Already 14 years have passed since a survivor of Japan’s military sexual slavery broke the silence in 1991. However, the Japanese government has not offered a sincere apology, reparation, or a full fact finding investigation.

This situation is interlinked with the movement led by the Japanese government and business community to revise the peace constitution, which was originally founded based on remorse toward aggression committed against the Asian countries.

During these years, a draft bill aimed to settle the military sexual slavery issue and to facilitate fact finding have been introduced at the Diet respectively for several times, but these bills are faced with no foreseeable realization. On the other hand, the “Asian Women’s Fund”, which was originally established by overriding the voices of survivors who had continually demanded apology and reparation, has announced to dissolve itself at the end of fiscal year 2006, however without acknowledging its due failures. Concurrently, a number of ‘comfort women’ litigation cases have been declined by the Japanese Supreme Court. Justice has not been realized even in the judiciary of Japan. Only the litigation cases of Taiwan and Mainland China remain pending today.

It has been the hope of aged survivors to see justice realize itself while they are still alive. However, one after another, many survivors have passed away in recent years without seeing justice come to life. Time is running out.
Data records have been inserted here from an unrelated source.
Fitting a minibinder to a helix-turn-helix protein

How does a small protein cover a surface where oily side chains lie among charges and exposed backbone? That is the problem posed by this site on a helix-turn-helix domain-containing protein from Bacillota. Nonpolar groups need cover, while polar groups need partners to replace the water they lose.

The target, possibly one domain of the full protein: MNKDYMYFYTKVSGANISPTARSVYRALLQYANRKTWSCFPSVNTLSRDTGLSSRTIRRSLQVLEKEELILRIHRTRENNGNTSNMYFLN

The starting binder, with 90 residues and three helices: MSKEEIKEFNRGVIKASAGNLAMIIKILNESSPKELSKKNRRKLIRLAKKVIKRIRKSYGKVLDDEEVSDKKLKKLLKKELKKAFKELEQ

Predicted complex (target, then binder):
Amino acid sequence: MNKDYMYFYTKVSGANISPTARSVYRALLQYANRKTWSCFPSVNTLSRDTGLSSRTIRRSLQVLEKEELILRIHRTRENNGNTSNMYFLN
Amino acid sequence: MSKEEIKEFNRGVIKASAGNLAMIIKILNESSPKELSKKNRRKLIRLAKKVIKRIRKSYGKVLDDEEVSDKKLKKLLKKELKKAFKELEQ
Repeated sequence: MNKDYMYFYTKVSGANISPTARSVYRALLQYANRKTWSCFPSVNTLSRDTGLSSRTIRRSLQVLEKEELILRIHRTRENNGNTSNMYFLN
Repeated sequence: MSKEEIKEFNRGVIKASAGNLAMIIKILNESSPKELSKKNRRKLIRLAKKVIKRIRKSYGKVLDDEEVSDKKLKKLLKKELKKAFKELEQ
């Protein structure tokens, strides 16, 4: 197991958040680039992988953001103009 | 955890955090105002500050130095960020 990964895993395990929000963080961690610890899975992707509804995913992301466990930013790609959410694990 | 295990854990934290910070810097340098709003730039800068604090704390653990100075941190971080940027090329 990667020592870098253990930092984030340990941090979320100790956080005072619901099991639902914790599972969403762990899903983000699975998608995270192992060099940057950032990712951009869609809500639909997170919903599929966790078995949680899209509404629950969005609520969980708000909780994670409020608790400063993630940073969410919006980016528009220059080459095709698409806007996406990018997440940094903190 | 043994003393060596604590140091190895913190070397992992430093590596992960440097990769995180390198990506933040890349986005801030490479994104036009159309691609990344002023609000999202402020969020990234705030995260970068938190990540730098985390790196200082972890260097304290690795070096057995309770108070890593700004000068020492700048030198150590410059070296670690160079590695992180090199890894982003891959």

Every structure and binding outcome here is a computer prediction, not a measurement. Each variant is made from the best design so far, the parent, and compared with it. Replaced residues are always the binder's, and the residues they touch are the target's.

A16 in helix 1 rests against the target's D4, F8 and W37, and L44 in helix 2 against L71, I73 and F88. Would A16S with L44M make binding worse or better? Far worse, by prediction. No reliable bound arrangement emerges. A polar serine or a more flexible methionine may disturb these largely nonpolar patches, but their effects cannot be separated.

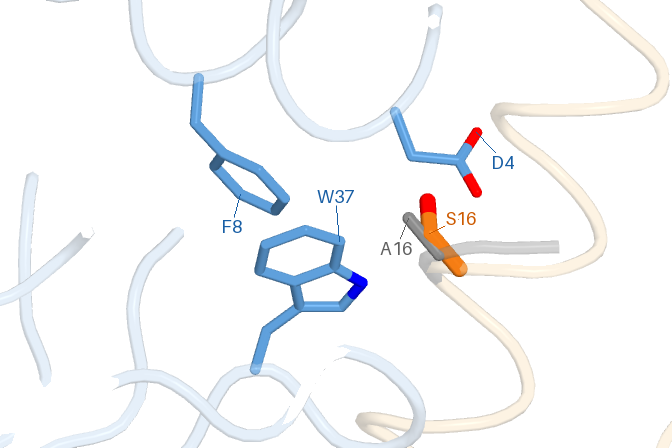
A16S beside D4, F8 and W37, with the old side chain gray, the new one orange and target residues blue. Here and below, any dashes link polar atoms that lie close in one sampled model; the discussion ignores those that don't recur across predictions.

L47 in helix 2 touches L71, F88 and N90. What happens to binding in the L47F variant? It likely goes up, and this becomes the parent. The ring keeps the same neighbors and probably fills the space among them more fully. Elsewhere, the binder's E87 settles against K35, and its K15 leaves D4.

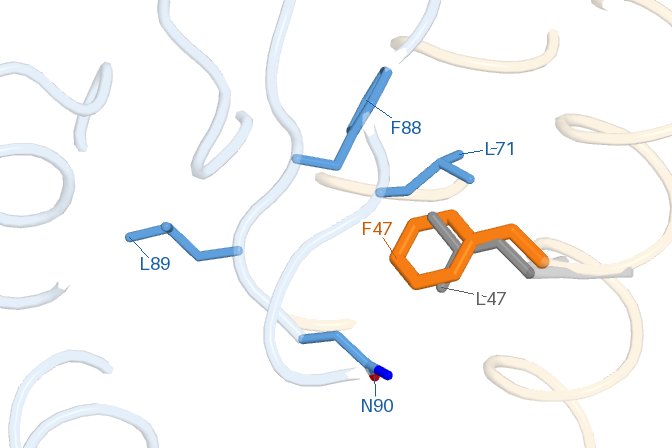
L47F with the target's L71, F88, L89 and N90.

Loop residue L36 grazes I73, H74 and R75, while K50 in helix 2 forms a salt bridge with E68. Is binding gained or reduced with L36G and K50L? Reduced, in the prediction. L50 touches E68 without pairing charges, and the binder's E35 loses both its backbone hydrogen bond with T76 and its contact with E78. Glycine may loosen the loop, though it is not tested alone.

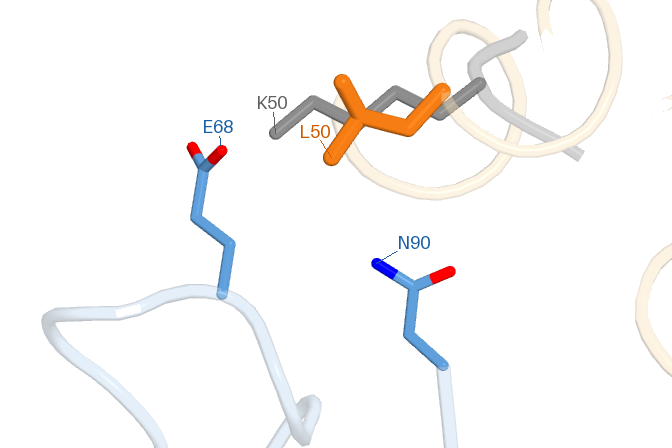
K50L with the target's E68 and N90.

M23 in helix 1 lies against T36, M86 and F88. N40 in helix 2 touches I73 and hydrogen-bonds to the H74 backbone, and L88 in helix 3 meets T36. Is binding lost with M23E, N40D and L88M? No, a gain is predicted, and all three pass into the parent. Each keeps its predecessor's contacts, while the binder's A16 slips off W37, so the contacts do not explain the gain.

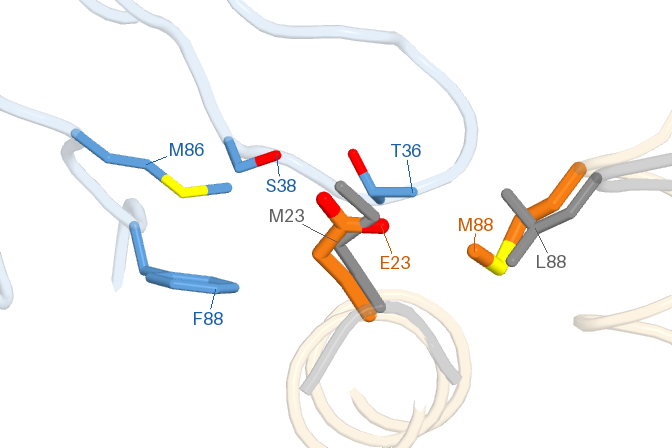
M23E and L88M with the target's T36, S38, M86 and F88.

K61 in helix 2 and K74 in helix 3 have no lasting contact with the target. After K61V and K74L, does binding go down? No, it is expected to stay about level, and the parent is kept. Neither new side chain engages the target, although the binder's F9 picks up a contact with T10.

This year, to mark the 60th year after the end of the Asia-Pacific War, we confirm and propose the following points and action plans to achieve a proper settlement of the military sexual slavery issue.

We confirm as follows;

1. that the Asian Women’s Fund has been a failure, regardless of whether one accepted the “atonement money” or not, as it has failed to remedy the dignity of the survivors.
2. that we will object to Japan’s permanent membership of UN Security Councils until Japan offers an official apology, reparation and fact finding investigation.

Urgent action plans marking the 60th year since the end of WWII;

1. Compel the Japanese Diet to pass the bill to promote resolution on the issues of ‘comfort women’ and to oblige the Japanese government to offer an official apology and reparation.
2. Promote an international petition campaign to demand that recommendations by UN human rights bodies be implemented.
3. Organize a world simultaneous demonstration and action appeal in August to demand due settlement of the military sexual slavery issue.
4. Include facts related to ‘comfort women’ in each country’s textbooks to educate future generations. In particular, to prevent the adoption of junior high school textbooks, which deny facts regarding ‘comfort women’.
5. Support the pending military sexual slavery litigation in solidarity across Asia.
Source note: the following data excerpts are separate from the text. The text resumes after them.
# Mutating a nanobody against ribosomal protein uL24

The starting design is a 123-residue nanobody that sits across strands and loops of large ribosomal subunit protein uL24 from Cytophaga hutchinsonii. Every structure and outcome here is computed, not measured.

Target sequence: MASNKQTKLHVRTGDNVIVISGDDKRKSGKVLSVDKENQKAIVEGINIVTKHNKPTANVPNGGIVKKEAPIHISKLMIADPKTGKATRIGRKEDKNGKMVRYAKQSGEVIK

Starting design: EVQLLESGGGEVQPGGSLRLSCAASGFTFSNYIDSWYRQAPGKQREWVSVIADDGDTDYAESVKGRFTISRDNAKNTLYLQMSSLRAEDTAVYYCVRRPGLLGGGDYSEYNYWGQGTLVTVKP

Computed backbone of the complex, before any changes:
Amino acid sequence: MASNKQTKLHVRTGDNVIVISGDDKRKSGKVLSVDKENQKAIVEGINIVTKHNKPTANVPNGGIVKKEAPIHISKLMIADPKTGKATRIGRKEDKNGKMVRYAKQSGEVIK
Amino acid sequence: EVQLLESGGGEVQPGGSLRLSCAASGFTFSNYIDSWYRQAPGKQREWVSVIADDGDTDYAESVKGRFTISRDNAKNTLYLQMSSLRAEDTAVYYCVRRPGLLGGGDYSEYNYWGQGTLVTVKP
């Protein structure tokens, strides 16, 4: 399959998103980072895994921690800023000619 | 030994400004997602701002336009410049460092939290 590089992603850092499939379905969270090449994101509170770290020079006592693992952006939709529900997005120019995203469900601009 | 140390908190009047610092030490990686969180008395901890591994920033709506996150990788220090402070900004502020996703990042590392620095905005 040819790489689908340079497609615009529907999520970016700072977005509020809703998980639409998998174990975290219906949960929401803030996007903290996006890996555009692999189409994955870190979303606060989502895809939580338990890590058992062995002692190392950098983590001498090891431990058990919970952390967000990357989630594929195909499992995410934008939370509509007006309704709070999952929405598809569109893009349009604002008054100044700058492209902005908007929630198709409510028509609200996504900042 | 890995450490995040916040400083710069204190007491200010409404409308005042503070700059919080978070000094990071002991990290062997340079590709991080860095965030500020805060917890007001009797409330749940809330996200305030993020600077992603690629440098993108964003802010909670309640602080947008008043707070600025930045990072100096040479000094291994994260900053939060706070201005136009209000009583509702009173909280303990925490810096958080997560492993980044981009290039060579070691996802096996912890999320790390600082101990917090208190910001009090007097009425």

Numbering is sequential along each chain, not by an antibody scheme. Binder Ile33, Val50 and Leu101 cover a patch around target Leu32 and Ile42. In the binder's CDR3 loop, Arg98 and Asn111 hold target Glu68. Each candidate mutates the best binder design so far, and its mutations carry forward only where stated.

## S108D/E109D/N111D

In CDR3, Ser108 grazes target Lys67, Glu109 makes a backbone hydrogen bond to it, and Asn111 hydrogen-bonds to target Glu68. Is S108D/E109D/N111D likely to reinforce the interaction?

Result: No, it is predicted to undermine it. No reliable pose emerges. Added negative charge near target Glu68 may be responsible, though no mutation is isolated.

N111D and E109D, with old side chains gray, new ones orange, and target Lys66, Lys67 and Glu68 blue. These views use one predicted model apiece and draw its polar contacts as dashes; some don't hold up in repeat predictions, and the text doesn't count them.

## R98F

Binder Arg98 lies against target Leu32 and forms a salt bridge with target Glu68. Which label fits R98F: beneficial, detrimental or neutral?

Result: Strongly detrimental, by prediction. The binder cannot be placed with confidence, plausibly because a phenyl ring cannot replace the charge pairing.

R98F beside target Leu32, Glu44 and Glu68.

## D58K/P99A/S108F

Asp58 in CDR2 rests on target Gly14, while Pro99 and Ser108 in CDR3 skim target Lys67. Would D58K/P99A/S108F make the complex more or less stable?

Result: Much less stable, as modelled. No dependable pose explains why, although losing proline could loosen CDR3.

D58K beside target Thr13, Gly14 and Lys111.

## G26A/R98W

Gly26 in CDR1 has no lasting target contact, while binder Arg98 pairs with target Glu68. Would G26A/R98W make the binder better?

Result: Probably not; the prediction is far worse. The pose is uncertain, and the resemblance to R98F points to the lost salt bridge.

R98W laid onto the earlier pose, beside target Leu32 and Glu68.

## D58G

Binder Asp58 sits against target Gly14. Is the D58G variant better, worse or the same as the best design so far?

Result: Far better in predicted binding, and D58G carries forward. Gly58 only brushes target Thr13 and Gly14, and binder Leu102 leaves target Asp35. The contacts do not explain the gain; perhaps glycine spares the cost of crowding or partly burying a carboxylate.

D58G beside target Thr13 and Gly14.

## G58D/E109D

Action plans in solidarity with the international community;

1. Promote public hearings of testimonies together with the survivors.
2. Appeal to the international community to undertake solidarity actions in international for a such as Beijing +10, the UN Commission on Human Rights and ILO.
3. File objections and conduct truth finding regarding NHK Broadcasting coverage of Women’s International War Crimes Tribunal on Japan’s Military Sexual Slavery, which distorted and undermined the issue by political interventions.
4. Urge the Japanese government and other related governments to disclose the documents concerning military sexual slavery.
5. Build the museum network, aimed at retaining record/memory and promoting education on this issue, to expand the initiatives emerging in respective country and locality.
6. Establish solidarity with broader international movements promoting women’s human rights, working to end gender-based discrimination, and making a peace and non-violent society.